Dubbed 7482 (1994 PC1), this asteroid has an estimated diameter of at least 1 kilometer, and could possibly be around 1.3 kilometers wide. For comparison, that's over four times the size of the Eiffel Tower and 3.5 times the size of New York City's Empire State Building.
The asteroid is categorized as an Apollo-class asteroid, meaning its orbit is wider than Earth's and its orbital path around the Sun can cross the path of our own planet. Further, it has also been designated a potentially hazardous asteroid by NASA.
However, an impact is extremely unlikely. According to NASA's calculations, 7482 (1994 PC1) will pass the Earth on January 18 at a distance of around 1.98 million kilometers away. For context, the Earth's distance from the moon, approximately 384,000 kilometers, is over five times less than that.
This is in line with NASA's prior predictions, which estimated that the Earth would be free of risk from any asteroid impacts within the next 100 years.

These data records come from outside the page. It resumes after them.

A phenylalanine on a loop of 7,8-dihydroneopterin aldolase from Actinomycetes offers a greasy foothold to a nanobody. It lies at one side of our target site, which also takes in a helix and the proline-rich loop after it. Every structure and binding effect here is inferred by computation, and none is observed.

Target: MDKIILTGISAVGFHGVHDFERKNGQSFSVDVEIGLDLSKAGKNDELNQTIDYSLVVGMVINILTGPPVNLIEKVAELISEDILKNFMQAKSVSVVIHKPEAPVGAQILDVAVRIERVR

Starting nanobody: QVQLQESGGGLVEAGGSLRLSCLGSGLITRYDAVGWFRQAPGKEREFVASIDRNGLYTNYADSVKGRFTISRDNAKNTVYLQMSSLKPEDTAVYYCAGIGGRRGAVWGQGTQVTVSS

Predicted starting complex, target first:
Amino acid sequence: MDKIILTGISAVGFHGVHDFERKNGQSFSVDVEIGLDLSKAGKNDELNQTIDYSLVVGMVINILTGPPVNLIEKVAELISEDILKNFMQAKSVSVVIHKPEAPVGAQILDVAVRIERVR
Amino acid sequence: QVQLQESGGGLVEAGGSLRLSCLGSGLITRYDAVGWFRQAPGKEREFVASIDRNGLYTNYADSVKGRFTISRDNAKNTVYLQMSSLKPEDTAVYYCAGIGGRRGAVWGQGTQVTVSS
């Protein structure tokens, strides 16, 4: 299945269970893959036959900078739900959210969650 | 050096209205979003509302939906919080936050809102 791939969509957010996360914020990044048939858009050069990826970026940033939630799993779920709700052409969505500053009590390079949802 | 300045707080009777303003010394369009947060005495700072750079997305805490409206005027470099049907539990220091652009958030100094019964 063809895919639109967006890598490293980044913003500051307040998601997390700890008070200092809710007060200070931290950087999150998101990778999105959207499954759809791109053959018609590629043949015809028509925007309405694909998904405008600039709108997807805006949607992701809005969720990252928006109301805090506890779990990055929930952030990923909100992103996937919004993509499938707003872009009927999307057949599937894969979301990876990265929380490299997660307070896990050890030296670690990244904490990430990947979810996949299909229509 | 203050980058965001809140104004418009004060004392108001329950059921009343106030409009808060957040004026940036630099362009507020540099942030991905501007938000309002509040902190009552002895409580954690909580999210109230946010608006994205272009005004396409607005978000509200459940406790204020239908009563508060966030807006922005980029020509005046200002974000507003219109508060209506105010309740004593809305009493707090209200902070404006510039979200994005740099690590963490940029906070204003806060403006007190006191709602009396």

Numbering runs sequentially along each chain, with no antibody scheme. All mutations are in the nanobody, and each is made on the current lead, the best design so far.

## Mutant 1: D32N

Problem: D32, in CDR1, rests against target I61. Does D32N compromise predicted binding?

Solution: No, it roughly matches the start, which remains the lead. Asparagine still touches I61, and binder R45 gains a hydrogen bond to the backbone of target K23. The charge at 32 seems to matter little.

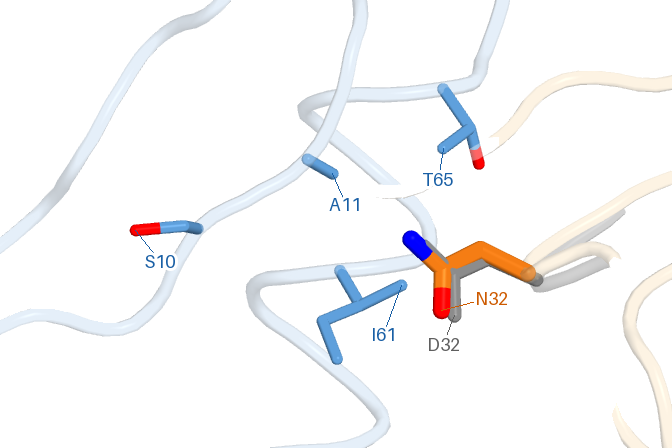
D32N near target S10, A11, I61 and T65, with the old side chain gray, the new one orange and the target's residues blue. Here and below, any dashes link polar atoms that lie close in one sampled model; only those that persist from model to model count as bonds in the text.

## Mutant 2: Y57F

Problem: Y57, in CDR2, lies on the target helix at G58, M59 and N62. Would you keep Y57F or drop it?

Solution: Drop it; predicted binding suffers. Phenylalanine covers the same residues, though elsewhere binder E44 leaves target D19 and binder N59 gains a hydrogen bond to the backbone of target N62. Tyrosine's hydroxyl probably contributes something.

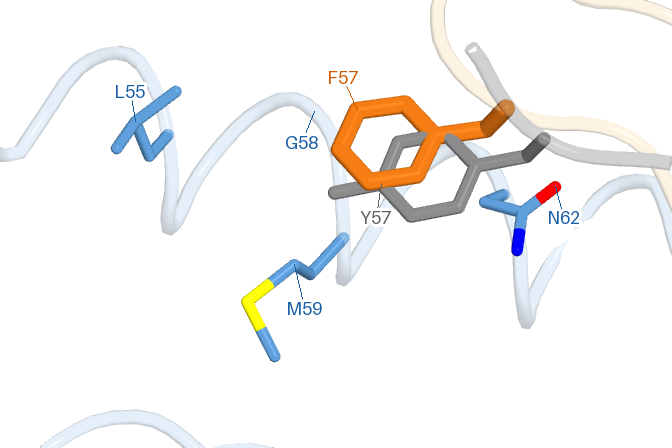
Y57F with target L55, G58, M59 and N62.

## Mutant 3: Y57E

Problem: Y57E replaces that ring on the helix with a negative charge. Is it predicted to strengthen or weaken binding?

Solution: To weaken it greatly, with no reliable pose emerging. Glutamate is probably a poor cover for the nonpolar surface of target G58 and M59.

But had the Earth not been so lucky, the results could have been catastrophic.
According to research from the Davidson Institute of Science, the educational arm of Israel's Weizmann Institute of Science, an asteroid over 140 meters in diameter would release an amount of energy at least a thousand times greater than the energy released by the first atomic bomb if it impacted Earth. Something even larger – over 300 meters wide like the asteroid Apophis – could destroy an entire continent.
And an asteroid over a kilometer wide like 7482 (1994 PC1) could trigger worldwide cataclysms.
But asteroids also hold the potential to be severely beneficial for humanity, as they are rich in resources. Some of these nearby asteroids are even potential targets for future mining operations.
However, what value, if any, 7482 (1994 PC1) has is currently unknown.